WHAT YOU HAVE TO DO:
Give back exactly the lines of the material below, starting with the line with "Student: What is" and going on through the line with "Tutor: Unfavourable: predicted".
═══ ENTRIES SHOWN ═══
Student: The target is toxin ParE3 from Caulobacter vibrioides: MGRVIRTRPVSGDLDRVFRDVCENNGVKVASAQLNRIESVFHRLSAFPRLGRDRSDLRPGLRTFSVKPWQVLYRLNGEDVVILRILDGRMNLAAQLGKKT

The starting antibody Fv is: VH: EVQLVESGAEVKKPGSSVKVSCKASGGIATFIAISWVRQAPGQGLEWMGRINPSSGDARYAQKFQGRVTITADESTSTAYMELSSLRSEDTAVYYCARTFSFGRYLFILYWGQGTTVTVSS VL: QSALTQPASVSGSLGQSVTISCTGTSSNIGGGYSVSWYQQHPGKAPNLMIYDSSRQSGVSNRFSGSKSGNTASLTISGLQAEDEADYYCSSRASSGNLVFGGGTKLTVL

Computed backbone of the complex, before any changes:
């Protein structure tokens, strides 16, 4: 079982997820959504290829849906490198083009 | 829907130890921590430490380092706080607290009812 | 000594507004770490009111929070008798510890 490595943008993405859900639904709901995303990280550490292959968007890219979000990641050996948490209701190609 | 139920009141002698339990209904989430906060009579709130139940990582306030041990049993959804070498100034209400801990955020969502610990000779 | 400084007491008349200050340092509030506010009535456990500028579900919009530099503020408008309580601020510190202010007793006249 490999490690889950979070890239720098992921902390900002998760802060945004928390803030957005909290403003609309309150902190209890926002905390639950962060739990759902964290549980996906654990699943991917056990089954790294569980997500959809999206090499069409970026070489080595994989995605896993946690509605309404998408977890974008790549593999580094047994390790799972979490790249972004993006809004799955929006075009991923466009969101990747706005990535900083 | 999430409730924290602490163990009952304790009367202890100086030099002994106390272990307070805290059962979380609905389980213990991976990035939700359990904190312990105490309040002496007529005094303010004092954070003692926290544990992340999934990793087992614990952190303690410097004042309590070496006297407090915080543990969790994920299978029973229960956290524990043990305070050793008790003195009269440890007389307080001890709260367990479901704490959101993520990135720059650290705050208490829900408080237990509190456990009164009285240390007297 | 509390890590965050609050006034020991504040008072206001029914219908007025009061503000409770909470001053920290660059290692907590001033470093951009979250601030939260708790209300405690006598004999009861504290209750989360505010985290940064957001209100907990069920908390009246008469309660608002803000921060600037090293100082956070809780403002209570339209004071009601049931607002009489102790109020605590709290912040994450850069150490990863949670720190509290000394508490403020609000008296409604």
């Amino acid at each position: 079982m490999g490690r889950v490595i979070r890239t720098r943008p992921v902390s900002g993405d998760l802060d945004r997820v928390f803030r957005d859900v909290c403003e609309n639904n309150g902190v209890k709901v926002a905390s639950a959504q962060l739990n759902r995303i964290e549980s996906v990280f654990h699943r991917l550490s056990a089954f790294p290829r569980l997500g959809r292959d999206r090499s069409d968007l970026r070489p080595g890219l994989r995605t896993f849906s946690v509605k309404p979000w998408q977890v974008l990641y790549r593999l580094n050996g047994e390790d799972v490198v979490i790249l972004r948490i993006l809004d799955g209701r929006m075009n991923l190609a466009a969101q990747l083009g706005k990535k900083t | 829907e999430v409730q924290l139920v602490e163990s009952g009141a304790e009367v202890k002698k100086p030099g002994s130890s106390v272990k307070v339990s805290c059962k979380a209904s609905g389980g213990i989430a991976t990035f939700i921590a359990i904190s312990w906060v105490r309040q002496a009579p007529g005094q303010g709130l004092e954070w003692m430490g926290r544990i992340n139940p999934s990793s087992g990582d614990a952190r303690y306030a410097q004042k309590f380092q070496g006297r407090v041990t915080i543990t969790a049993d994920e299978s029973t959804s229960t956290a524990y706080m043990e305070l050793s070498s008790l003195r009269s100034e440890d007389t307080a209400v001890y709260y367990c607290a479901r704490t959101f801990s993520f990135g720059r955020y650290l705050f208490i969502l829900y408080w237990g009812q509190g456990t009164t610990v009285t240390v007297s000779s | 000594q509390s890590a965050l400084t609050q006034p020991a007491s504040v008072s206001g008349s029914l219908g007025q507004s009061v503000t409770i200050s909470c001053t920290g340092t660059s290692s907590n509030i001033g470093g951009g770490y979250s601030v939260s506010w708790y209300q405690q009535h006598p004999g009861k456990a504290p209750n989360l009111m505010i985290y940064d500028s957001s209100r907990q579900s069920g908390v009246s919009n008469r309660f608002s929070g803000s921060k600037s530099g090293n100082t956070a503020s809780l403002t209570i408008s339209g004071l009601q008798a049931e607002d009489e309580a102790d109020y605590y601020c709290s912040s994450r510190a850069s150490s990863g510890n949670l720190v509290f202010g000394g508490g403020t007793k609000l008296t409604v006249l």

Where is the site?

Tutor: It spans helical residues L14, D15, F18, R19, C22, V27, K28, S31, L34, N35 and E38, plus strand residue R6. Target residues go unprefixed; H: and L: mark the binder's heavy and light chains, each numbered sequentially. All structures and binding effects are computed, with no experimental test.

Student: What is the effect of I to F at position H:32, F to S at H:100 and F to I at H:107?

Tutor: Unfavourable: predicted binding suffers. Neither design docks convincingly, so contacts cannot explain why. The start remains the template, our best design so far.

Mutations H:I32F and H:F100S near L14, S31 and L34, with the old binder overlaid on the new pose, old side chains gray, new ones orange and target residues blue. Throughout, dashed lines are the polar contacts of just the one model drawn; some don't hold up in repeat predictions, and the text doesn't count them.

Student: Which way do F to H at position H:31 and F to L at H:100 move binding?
═══
THE COMPLETED TASK:
Student: What is the effect of I to F at position H:32, F to S at H:100 and F to I at H:107?

Tutor: Unfavourable: predicted binding suffers. Neither design docks convincingly, so contacts cannot explain why. The start remains the template, our best design so far.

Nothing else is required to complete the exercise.